* [EXERCISE DIRECTIONS]: Return only the stretch of the material below that begins with the line containing "The target is" and ends with the line containing "A model of the", exactly; both of those lines belong to it.

Start of GIVEN INFORMATION

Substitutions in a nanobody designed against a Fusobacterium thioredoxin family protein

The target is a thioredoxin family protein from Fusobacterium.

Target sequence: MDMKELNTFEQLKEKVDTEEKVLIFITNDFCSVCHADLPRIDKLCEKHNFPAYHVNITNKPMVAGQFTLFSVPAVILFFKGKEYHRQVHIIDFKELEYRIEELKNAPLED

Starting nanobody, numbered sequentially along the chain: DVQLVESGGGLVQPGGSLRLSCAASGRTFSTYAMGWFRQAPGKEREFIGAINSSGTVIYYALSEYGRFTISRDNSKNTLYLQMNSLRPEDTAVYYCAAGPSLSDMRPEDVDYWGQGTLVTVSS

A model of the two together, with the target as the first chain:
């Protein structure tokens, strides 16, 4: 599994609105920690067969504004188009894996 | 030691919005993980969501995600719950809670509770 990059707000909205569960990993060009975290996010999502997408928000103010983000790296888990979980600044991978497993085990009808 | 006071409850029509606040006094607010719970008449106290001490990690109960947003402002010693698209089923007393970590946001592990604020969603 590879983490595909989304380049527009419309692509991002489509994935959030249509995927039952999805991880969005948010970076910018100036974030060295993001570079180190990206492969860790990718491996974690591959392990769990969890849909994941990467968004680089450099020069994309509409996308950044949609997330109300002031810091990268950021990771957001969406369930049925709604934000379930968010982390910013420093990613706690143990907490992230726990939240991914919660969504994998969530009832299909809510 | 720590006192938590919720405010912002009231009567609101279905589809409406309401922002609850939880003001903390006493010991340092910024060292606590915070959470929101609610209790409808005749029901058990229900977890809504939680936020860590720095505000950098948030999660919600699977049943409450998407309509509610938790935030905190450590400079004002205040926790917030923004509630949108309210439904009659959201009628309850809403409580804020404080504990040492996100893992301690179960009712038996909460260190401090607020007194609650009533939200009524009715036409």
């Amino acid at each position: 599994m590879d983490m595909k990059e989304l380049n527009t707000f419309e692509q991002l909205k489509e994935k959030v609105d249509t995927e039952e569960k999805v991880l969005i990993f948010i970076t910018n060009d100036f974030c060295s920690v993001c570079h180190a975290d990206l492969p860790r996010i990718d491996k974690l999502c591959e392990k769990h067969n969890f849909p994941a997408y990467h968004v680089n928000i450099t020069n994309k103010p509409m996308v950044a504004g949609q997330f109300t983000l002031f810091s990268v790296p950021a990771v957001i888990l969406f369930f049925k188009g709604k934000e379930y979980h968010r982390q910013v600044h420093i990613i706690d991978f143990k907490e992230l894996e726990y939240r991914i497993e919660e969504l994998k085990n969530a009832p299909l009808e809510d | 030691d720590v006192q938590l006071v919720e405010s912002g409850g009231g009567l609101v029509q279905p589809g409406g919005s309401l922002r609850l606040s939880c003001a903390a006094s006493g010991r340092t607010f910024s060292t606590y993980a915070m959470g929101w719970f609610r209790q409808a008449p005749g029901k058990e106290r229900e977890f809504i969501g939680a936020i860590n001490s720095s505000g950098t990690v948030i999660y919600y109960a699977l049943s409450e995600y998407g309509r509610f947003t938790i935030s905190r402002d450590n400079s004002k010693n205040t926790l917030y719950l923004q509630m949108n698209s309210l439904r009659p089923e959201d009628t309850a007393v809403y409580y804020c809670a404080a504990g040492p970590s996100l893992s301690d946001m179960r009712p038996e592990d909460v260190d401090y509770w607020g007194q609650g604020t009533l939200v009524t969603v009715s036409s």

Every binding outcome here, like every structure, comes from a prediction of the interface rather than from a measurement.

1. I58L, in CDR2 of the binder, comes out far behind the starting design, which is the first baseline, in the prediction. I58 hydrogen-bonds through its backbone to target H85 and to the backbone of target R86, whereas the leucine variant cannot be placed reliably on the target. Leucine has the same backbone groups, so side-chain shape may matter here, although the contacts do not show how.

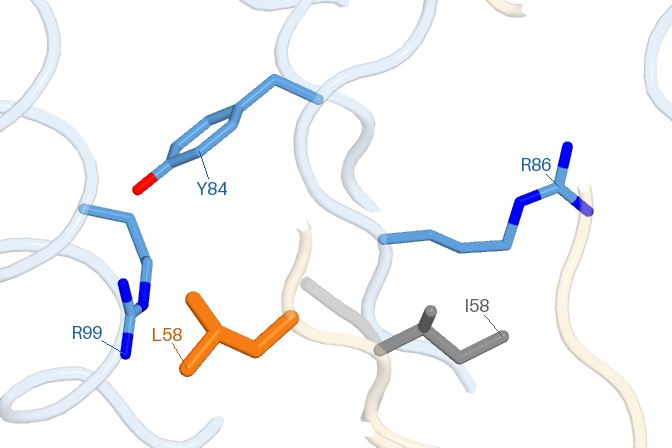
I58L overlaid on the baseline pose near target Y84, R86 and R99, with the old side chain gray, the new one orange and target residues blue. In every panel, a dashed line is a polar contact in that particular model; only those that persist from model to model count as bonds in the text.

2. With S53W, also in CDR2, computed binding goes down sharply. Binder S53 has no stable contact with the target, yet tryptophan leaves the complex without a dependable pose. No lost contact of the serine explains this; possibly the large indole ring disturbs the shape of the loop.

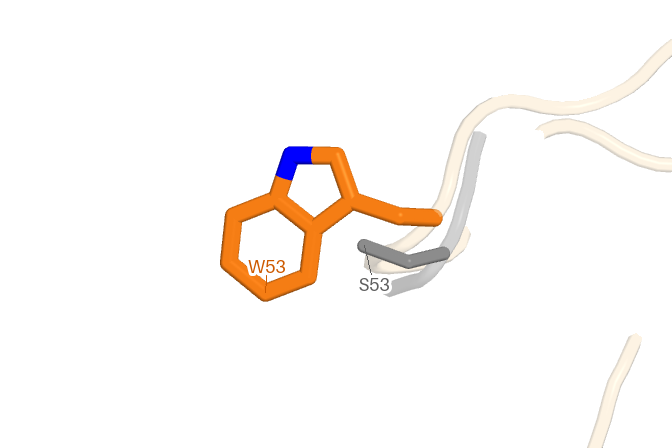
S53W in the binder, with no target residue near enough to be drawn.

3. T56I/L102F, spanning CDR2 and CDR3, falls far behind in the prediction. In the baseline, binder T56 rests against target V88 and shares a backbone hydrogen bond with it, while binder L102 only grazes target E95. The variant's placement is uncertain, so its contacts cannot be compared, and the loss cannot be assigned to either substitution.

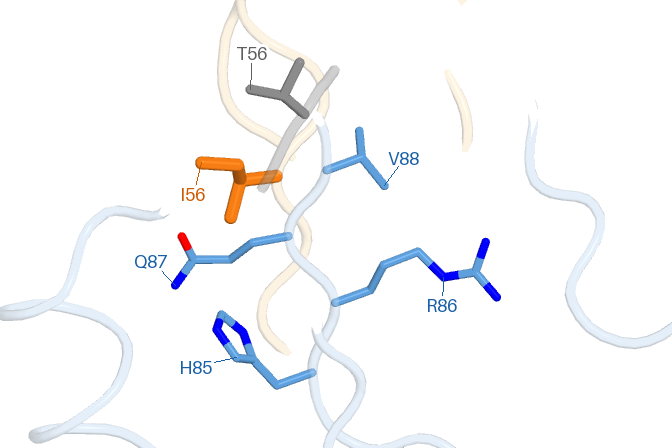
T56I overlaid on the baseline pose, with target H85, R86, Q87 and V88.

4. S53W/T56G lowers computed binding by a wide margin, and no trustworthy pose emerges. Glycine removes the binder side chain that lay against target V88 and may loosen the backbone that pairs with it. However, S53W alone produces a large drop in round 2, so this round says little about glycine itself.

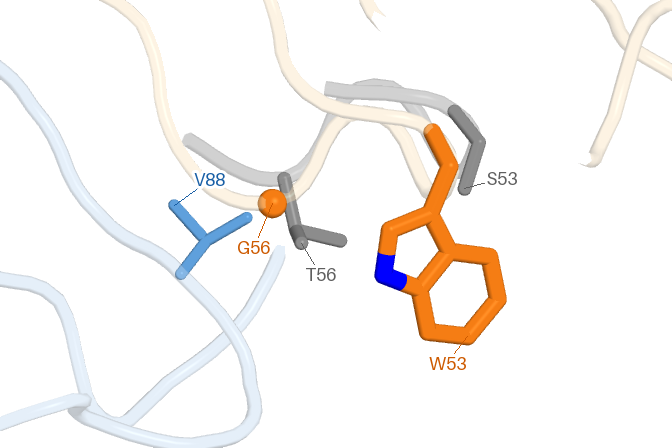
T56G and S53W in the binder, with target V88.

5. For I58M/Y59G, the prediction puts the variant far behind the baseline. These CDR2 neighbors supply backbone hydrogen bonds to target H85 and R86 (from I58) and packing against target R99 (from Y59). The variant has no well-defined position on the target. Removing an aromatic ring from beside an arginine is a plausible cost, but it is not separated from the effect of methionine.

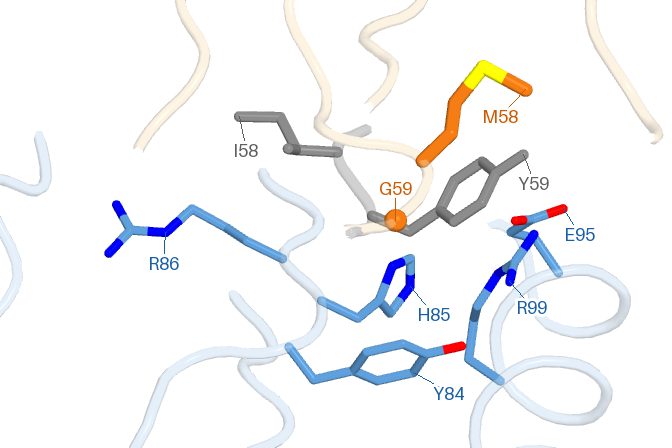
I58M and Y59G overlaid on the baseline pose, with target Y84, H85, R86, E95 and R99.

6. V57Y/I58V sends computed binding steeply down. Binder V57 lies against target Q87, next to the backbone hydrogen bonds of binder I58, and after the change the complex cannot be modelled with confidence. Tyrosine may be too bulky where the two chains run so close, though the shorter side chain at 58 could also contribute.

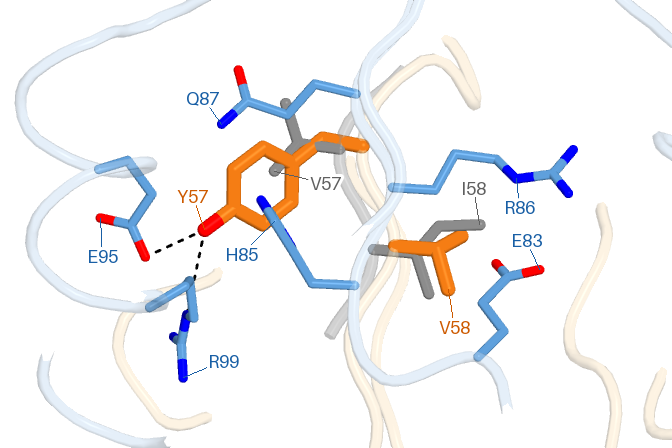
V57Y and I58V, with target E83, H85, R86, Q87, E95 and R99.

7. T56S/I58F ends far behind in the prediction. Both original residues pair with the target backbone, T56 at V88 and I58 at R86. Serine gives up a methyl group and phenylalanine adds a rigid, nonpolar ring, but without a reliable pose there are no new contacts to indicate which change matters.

End of GIVEN INFORMATION

* [EXERCISE SOLUTION]:
The target is a thioredoxin family protein from Fusobacterium.

Target sequence: MDMKELNTFEQLKEKVDTEEKVLIFITNDFCSVCHADLPRIDKLCEKHNFPAYHVNITNKPMVAGQFTLFSVPAVILFFKGKEYHRQVHIIDFKELEYRIEELKNAPLED

Starting nanobody, numbered sequentially along the chain: DVQLVESGGGLVQPGGSLRLSCAASGRTFSTYAMGWFRQAPGKEREFIGAINSSGTVIYYALSEYGRFTISRDNSKNTLYLQMNSLRPEDTAVYYCAAGPSLSDMRPEDVDYWGQGTLVTVSS

A model of the two together, with the target as the first chain:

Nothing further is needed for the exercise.